[Records from a dataset]
╔══

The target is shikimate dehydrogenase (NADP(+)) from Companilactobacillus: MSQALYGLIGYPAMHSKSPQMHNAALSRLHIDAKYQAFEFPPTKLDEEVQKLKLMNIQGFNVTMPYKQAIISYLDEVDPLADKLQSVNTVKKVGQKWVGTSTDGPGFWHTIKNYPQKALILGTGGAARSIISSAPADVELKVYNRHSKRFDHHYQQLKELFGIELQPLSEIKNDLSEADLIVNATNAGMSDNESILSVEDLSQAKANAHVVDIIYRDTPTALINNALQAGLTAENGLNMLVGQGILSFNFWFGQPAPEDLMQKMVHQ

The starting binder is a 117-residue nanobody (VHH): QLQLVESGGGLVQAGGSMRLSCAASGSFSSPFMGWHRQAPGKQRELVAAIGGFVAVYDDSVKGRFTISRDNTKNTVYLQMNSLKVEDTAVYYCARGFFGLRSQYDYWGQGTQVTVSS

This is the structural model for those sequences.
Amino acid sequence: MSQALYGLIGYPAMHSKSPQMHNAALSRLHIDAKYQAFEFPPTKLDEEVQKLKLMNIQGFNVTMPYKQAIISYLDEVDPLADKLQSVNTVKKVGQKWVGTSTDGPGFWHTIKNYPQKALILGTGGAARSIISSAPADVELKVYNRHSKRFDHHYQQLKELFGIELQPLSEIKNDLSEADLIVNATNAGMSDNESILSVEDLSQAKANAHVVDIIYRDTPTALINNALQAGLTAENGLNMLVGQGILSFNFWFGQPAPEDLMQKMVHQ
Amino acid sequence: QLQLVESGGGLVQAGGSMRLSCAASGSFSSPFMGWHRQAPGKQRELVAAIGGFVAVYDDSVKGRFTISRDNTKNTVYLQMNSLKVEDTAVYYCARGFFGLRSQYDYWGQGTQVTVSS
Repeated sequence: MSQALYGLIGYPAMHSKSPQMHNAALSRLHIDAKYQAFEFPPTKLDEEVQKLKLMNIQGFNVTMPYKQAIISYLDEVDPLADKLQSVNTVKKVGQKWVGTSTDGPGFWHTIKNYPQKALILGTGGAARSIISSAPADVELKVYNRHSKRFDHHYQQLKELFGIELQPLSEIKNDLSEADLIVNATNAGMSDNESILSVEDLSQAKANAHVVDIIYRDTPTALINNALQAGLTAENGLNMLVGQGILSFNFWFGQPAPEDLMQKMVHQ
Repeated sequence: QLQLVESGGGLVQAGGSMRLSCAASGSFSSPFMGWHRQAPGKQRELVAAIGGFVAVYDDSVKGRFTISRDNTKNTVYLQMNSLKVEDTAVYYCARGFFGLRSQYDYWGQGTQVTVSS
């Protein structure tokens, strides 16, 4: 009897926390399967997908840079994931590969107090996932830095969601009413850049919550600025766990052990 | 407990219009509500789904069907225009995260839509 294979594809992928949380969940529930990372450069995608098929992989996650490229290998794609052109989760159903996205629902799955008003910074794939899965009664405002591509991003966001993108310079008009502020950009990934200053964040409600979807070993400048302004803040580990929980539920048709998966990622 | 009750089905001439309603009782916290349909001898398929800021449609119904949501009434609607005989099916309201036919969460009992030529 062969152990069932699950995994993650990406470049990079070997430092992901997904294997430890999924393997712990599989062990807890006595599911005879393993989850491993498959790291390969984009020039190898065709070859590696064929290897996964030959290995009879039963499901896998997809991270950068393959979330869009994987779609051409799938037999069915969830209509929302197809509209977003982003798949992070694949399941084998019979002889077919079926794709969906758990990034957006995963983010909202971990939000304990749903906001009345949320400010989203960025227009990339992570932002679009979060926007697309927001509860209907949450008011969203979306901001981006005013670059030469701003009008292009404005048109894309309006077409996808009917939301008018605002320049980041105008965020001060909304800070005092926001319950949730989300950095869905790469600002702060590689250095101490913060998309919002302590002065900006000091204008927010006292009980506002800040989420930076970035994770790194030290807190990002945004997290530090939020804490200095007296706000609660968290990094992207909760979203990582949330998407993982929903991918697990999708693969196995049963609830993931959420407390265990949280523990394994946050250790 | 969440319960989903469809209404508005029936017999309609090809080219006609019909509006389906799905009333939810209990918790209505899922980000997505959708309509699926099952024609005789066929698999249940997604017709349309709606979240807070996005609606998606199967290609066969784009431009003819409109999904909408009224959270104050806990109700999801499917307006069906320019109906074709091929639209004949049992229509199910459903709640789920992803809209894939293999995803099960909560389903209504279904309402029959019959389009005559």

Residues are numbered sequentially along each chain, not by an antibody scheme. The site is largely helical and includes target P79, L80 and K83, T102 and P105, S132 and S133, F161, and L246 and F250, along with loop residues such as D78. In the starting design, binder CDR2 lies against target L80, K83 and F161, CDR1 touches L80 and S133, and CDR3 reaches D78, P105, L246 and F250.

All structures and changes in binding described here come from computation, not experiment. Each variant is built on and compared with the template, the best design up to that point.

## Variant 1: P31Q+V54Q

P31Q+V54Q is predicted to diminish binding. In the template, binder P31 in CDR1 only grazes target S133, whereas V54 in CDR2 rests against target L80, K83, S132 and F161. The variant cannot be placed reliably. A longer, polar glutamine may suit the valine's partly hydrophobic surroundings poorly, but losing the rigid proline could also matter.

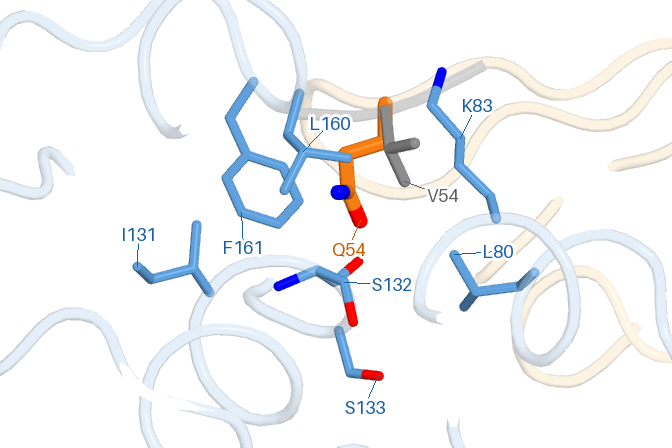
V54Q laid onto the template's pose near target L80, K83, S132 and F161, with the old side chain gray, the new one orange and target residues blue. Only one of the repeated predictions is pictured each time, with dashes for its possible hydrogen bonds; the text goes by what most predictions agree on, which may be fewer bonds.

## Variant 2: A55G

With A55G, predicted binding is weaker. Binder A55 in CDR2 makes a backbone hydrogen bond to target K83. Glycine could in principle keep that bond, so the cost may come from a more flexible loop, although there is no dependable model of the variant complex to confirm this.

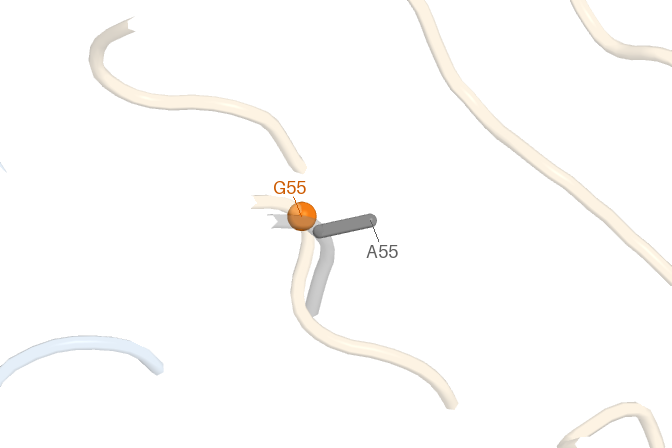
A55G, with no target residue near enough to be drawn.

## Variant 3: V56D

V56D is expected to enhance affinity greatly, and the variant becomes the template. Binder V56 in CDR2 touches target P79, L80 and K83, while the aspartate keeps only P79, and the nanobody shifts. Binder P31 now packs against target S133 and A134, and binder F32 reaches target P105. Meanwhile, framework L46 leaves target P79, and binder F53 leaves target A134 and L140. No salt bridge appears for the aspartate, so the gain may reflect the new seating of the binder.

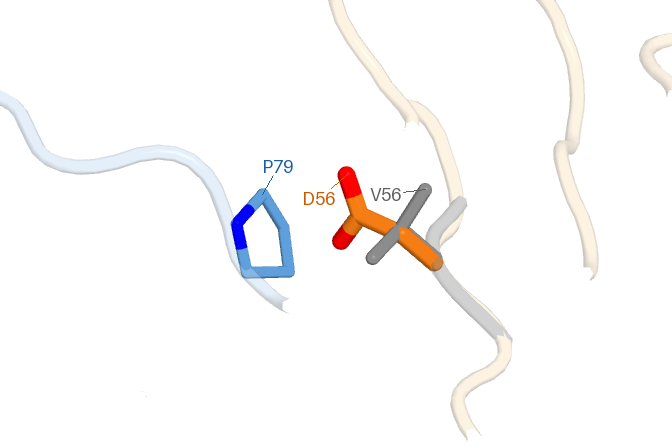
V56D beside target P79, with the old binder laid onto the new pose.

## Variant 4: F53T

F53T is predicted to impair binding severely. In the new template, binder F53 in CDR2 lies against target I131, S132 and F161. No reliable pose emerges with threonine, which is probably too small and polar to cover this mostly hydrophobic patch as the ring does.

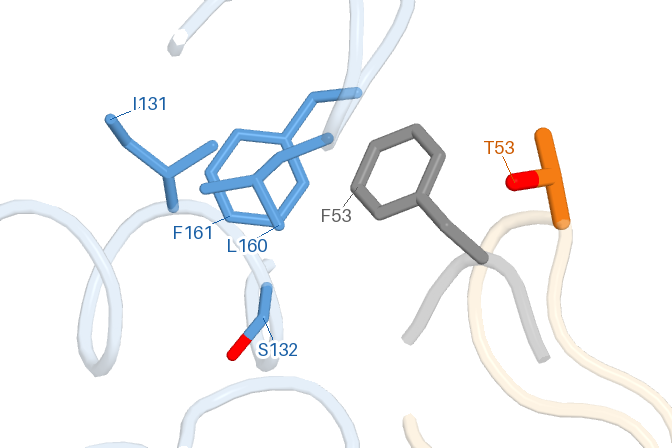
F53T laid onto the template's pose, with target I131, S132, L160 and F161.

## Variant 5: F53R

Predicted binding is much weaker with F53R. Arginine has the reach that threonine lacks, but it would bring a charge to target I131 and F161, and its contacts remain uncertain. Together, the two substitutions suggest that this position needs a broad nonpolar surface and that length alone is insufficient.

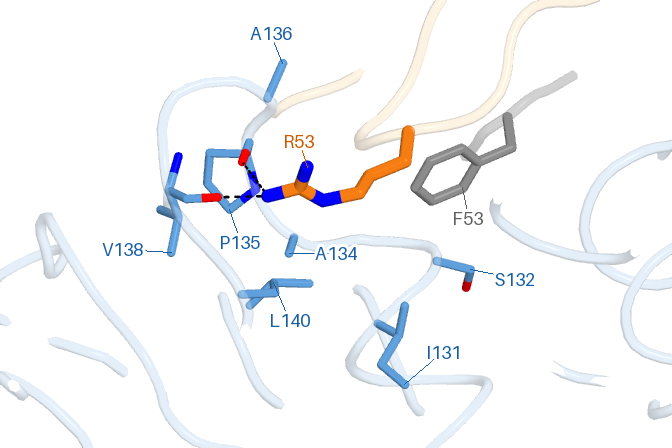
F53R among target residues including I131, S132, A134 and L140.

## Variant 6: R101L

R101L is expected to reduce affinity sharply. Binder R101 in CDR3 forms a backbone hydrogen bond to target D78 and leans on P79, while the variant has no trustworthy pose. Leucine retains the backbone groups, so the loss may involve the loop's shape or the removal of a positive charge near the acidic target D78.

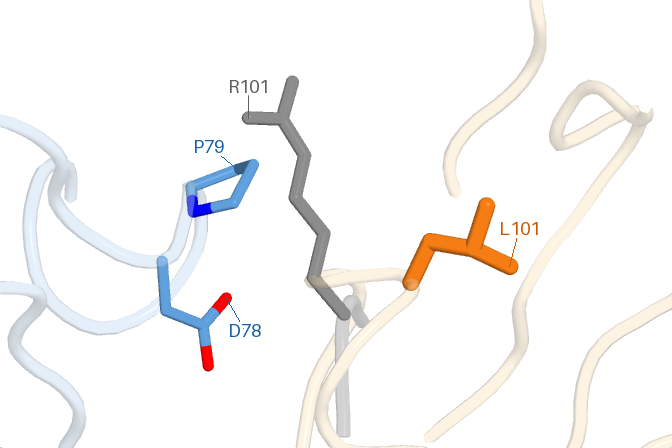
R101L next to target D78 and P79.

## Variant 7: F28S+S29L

╚══
╔══

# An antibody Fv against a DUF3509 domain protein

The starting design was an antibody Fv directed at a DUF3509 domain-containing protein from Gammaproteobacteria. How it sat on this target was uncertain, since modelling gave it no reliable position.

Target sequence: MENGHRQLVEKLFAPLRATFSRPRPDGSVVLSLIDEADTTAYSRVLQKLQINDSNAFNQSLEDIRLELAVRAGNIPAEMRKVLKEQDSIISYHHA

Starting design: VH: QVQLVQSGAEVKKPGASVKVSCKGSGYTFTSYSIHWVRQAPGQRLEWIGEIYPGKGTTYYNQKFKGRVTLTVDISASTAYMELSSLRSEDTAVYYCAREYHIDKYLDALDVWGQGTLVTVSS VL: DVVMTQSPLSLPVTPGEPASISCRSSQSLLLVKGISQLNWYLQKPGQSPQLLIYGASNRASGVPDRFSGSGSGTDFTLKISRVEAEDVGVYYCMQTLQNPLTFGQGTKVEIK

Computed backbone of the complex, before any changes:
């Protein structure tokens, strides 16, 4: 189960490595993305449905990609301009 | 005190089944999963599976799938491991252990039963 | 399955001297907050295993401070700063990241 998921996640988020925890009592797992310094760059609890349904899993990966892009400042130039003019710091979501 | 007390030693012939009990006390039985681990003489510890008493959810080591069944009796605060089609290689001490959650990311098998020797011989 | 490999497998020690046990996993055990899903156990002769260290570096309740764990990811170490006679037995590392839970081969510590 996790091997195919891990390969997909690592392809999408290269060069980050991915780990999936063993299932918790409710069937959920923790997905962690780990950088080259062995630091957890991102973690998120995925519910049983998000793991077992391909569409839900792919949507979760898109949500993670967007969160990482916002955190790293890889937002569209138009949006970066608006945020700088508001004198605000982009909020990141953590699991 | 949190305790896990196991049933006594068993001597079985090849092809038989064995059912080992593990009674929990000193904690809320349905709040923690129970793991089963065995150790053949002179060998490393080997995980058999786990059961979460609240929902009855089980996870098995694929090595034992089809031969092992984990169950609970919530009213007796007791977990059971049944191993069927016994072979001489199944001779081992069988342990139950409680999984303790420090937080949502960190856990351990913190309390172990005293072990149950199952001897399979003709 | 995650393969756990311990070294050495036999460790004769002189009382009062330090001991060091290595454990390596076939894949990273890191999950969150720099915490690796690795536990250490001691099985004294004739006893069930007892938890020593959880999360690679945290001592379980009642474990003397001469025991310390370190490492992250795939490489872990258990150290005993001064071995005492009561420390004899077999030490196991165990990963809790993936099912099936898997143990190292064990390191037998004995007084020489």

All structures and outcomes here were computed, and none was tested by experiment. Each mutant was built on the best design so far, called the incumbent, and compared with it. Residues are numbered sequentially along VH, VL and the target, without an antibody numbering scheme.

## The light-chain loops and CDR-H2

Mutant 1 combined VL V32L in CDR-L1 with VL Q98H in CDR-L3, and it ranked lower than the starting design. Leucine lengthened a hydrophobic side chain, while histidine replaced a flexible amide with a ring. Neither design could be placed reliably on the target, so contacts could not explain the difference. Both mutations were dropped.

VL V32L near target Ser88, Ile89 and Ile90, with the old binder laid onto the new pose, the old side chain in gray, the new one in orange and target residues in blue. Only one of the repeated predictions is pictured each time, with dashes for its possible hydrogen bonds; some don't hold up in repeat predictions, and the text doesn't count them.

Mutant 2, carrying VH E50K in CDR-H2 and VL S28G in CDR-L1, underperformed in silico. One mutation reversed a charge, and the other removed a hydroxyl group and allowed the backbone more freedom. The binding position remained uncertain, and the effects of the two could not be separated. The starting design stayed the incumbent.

╚══

_EXERCISE DIRECTIONS_. Starting at the line above that has "## Variant 2: A55G" and ending at the line that has "## Variant 3: V56D", copy each line exactly, leaving the pictures out and adding nothing.

_OUTPUT FOR THIS EXERCISE_.
## Variant 2: A55G

With A55G, predicted binding is weaker. Binder A55 in CDR2 makes a backbone hydrogen bond to target K83. Glycine could in principle keep that bond, so the cost may come from a more flexible loop, although there is no dependable model of the variant complex to confirm this.

A55G, with no target residue near enough to be drawn.

## Variant 3: V56D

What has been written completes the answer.